Problem requirements
Set every line of the data down again exactly, and keep the pictures out.

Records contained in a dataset
● ● ● ● ● ● ●

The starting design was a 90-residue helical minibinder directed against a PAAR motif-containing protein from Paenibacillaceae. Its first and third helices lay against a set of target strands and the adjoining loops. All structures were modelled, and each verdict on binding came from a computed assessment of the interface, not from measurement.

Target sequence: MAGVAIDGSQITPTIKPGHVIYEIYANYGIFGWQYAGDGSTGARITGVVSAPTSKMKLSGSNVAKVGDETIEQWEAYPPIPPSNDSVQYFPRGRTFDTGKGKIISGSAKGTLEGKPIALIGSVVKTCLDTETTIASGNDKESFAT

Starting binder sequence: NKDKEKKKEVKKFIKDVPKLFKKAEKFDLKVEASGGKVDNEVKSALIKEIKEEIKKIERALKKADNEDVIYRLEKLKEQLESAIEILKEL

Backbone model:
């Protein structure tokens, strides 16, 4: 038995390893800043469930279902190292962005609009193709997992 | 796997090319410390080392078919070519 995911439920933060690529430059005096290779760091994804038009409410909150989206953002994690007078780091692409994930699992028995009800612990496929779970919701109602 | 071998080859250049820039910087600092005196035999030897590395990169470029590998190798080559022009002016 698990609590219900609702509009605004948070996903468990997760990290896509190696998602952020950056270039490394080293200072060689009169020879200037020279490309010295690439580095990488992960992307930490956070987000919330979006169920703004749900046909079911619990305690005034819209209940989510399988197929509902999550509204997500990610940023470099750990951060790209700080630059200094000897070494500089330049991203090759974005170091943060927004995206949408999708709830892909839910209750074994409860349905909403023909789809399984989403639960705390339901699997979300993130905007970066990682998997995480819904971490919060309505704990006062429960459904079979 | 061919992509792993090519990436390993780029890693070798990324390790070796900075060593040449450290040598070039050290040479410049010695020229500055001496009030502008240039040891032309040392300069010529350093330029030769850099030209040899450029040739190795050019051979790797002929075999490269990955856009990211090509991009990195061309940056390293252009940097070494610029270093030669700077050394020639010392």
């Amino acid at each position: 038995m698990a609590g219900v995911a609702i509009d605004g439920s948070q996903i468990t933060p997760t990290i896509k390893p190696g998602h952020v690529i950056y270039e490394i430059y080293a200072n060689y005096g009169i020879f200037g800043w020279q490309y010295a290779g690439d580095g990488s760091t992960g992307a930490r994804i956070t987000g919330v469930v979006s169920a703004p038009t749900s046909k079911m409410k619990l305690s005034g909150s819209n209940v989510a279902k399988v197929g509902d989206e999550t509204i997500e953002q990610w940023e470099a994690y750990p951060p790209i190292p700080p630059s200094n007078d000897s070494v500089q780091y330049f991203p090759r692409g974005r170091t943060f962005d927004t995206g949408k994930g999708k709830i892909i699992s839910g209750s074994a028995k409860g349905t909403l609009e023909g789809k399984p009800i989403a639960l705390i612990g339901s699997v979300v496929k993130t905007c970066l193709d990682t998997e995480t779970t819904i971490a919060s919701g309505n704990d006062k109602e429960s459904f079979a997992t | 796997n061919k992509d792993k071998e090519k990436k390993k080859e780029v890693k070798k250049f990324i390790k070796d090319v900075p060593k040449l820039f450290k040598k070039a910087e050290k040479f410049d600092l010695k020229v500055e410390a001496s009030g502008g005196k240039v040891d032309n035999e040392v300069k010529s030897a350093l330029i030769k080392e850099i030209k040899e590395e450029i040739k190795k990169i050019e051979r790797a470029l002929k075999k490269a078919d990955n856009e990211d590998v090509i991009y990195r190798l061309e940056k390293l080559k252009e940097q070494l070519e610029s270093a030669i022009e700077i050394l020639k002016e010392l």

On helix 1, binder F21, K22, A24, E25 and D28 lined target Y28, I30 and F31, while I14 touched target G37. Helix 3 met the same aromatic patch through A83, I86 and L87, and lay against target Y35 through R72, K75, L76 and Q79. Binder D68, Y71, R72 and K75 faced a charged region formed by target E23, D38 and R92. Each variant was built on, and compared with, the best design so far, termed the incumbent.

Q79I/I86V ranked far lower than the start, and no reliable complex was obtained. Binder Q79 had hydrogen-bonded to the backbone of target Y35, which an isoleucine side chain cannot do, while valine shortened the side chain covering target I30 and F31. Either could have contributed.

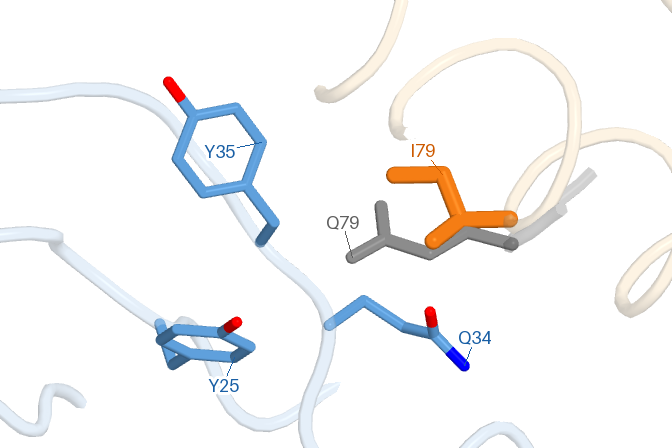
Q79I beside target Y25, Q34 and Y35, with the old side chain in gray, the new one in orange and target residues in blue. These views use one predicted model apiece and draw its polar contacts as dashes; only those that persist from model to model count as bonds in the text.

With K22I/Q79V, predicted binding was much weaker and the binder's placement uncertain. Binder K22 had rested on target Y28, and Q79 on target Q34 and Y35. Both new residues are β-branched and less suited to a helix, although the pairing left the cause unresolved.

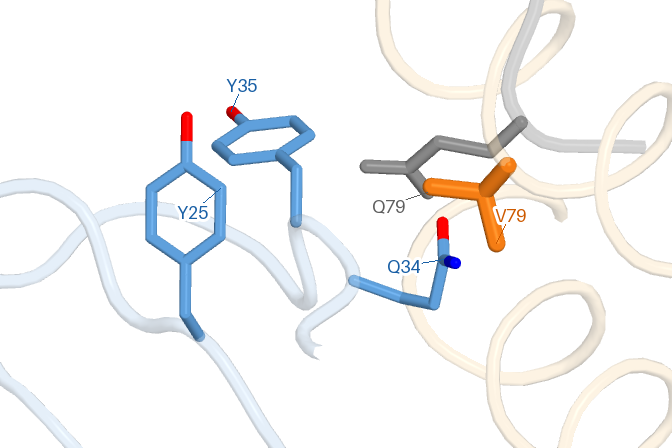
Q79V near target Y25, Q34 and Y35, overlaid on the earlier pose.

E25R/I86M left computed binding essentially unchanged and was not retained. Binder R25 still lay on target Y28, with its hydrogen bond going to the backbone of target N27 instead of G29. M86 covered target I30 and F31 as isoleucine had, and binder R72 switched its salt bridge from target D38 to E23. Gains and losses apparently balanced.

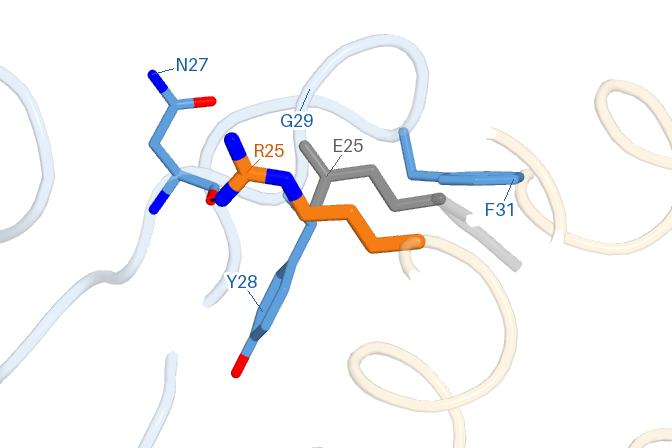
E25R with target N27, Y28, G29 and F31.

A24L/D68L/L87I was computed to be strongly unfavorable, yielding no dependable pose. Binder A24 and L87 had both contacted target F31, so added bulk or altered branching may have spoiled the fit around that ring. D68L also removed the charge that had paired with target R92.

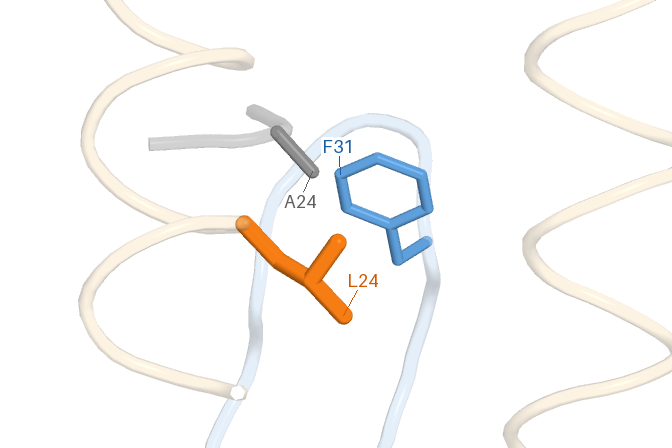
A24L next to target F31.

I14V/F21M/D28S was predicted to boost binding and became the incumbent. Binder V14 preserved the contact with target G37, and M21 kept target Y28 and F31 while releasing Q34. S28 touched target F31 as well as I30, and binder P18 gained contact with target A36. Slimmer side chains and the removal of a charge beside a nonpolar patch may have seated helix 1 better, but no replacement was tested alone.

● ● ● ● ● ● ●

Answer space
The starting design was a 90-residue helical minibinder directed against a PAAR motif-containing protein from Paenibacillaceae. Its first and third helices lay against a set of target strands and the adjoining loops. All structures were modelled, and each verdict on binding came from a computed assessment of the interface, not from measurement.

Target sequence: MAGVAIDGSQITPTIKPGHVIYEIYANYGIFGWQYAGDGSTGARITGVVSAPTSKMKLSGSNVAKVGDETIEQWEAYPPIPPSNDSVQYFPRGRTFDTGKGKIISGSAKGTLEGKPIALIGSVVKTCLDTETTIASGNDKESFAT

Starting binder sequence: NKDKEKKKEVKKFIKDVPKLFKKAEKFDLKVEASGGKVDNEVKSALIKEIKEEIKKIERALKKADNEDVIYRLEKLKEQLESAIEILKEL

Backbone model:
């Protein structure tokens, strides 16, 4: 038995390893800043469930279902190292962005609009193709997992 | 796997090319410390080392078919070519 995911439920933060690529430059005096290779760091994804038009409410909150989206953002994690007078780091692409994930699992028995009800612990496929779970919701109602 | 071998080859250049820039910087600092005196035999030897590395990169470029590998190798080559022009002016 698990609590219900609702509009605004948070996903468990997760990290896509190696998602952020950056270039490394080293200072060689009169020879200037020279490309010295690439580095990488992960992307930490956070987000919330979006169920703004749900046909079911619990305690005034819209209940989510399988197929509902999550509204997500990610940023470099750990951060790209700080630059200094000897070494500089330049991203090759974005170091943060927004995206949408999708709830892909839910209750074994409860349905909403023909789809399984989403639960705390339901699997979300993130905007970066990682998997995480819904971490919060309505704990006062429960459904079979 | 061919992509792993090519990436390993780029890693070798990324390790070796900075060593040449450290040598070039050290040479410049010695020229500055001496009030502008240039040891032309040392300069010529350093330029030769850099030209040899450029040739190795050019051979790797002929075999490269990955856009990211090509991009990195061309940056390293252009940097070494610029270093030669700077050394020639010392």
């Amino acid at each position: 038995m698990a609590g219900v995911a609702i509009d605004g439920s948070q996903i468990t933060p997760t990290i896509k390893p190696g998602h952020v690529i950056y270039e490394i430059y080293a200072n060689y005096g009169i020879f200037g800043w020279q490309y010295a290779g690439d580095g990488s760091t992960g992307a930490r994804i956070t987000g919330v469930v979006s169920a703004p038009t749900s046909k079911m409410k619990l305690s005034g909150s819209n209940v989510a279902k399988v197929g509902d989206e999550t509204i997500e953002q990610w940023e470099a994690y750990p951060p790209i190292p700080p630059s200094n007078d000897s070494v500089q780091y330049f991203p090759r692409g974005r170091t943060f962005d927004t995206g949408k994930g999708k709830i892909i699992s839910g209750s074994a028995k409860g349905t909403l609009e023909g789809k399984p009800i989403a639960l705390i612990g339901s699997v979300v496929k993130t905007c970066l193709d990682t998997e995480t779970t819904i971490a919060s919701g309505n704990d006062k109602e429960s459904f079979a997992t | 796997n061919k992509d792993k071998e090519k990436k390993k080859e780029v890693k070798k250049f990324i390790k070796d090319v900075p060593k040449l820039f450290k040598k070039a910087e050290k040479f410049d600092l010695k020229v500055e410390a001496s009030g502008g005196k240039v040891d032309n035999e040392v300069k010529s030897a350093l330029i030769k080392e850099i030209k040899e590395e450029i040739k190795k990169i050019e051979r790797a470029l002929k075999k490269a078919d990955n856009e990211d590998v090509i991009y990195r190798l061309e940056k390293l080559k252009e940097q070494l070519e610029s270093a030669i022009e700077i050394l020639k002016e010392l």

On helix 1, binder F21, K22, A24, E25 and D28 lined target Y28, I30 and F31, while I14 touched target G37. Helix 3 met the same aromatic patch through A83, I86 and L87, and lay against target Y35 through R72, K75, L76 and Q79. Binder D68, Y71, R72 and K75 faced a charged region formed by target E23, D38 and R92. Each variant was built on, and compared with, the best design so far, termed the incumbent.

Q79I/I86V ranked far lower than the start, and no reliable complex was obtained. Binder Q79 had hydrogen-bonded to the backbone of target Y35, which an isoleucine side chain cannot do, while valine shortened the side chain covering target I30 and F31. Either could have contributed.

Q79I beside target Y25, Q34 and Y35, with the old side chain in gray, the new one in orange and target residues in blue. These views use one predicted model apiece and draw its polar contacts as dashes; only those that persist from model to model count as bonds in the text.

With K22I/Q79V, predicted binding was much weaker and the binder's placement uncertain. Binder K22 had rested on target Y28, and Q79 on target Q34 and Y35. Both new residues are β-branched and less suited to a helix, although the pairing left the cause unresolved.

Q79V near target Y25, Q34 and Y35, overlaid on the earlier pose.

E25R/I86M left computed binding essentially unchanged and was not retained. Binder R25 still lay on target Y28, with its hydrogen bond going to the backbone of target N27 instead of G29. M86 covered target I30 and F31 as isoleucine had, and binder R72 switched its salt bridge from target D38 to E23. Gains and losses apparently balanced.

E25R with target N27, Y28, G29 and F31.

A24L/D68L/L87I was computed to be strongly unfavorable, yielding no dependable pose. Binder A24 and L87 had both contacted target F31, so added bulk or altered branching may have spoiled the fit around that ring. D68L also removed the charge that had paired with target R92.

A24L next to target F31.

I14V/F21M/D28S was predicted to boost binding and became the incumbent. Binder V14 preserved the contact with target G37, and M21 kept target Y28 and F31 while releasing Q34. S28 touched target F31 as well as I30, and binder P18 gained contact with target A36. Slimmer side chains and the removal of a charge beside a nonpolar patch may have seated helix 1 better, but no replacement was tested alone.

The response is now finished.